Sardi ospitali anche con chi prende i soldi e poi scappa

Pubblicato il da sandro cherenti

    Commento

    di Sandro Montega

     La fabbrica è chiusa in maniera irreversibile. I lavoratori sono sul Rockbus, un vecchio pullman parcheggiato davanti ai cancelli di una ancora più vecchia miniera (anche quella chiusa) e aspettano. C'è chi vorrebbe riconvertire la fabbrica di lana di roccia, ha pronto un progetto, lo ha presentato. Ha raccolto soltanto silenzio, indifferenza.

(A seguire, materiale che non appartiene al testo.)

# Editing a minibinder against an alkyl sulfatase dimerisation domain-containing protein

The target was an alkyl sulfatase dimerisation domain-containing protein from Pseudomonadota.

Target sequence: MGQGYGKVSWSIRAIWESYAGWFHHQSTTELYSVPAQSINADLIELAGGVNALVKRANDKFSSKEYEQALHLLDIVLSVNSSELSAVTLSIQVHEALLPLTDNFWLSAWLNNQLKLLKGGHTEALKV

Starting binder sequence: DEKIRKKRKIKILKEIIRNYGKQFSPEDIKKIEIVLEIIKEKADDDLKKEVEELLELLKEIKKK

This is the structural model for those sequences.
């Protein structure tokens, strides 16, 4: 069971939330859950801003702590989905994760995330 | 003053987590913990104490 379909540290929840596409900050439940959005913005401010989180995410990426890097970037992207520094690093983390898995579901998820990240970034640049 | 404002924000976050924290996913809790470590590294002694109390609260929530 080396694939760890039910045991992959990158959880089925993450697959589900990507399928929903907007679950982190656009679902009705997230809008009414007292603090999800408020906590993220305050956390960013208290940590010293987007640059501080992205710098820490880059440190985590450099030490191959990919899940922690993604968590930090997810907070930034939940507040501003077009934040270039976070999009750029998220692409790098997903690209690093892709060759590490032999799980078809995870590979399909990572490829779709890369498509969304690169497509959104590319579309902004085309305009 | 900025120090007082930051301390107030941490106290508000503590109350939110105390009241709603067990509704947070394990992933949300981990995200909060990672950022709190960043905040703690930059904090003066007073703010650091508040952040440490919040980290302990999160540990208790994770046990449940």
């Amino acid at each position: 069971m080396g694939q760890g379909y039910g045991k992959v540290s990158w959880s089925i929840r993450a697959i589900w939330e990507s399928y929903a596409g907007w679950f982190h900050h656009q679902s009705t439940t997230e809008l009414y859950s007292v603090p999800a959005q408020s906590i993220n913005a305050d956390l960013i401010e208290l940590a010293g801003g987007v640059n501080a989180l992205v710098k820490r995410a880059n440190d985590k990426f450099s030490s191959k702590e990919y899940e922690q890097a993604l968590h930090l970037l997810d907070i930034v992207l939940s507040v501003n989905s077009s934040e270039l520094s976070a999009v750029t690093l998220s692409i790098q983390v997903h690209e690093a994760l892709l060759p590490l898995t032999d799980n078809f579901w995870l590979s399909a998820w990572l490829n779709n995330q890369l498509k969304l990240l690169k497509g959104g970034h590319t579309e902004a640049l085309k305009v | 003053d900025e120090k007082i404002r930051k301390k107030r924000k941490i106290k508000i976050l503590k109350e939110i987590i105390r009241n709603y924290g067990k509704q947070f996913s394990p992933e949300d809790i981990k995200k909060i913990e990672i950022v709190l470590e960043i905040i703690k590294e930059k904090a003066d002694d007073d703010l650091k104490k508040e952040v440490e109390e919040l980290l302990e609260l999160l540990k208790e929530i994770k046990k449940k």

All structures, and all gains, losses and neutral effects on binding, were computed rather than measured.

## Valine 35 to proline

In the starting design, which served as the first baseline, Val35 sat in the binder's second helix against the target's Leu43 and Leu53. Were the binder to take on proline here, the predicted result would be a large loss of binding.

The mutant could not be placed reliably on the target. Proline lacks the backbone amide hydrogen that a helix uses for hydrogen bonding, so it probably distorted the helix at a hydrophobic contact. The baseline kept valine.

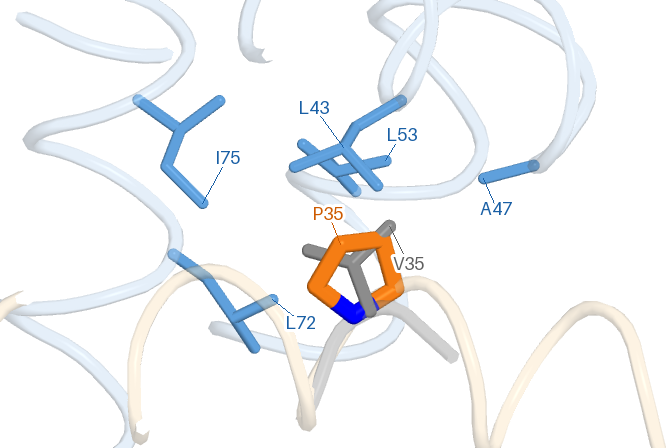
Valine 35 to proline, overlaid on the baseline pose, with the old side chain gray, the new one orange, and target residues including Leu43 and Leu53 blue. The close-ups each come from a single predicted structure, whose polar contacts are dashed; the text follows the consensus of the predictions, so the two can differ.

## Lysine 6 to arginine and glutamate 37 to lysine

Peggio, diffidenza. I lavoratori frequentano un corso per imparare a bonificare l'ambiente. Il loro obiettivo è l'Igea, un lavoro stabile e sicuro sotto l'ombrello della Regione. La nuova fabbrica non sembra interessare nessuno: nessuno bussa alle porte del Palazzo, nessun corteo, nessuna protesta: silenzio. Un dubbio: se anziché Madeddu, l'imprenditore si fosse chiamato Rossi o Brambilla magari le porte si sarebbero aperte e sarebbero stati dispiegati i tappeti rossi. I sardi sono ospitali. Anche con chi prende i soldi e poi scappa.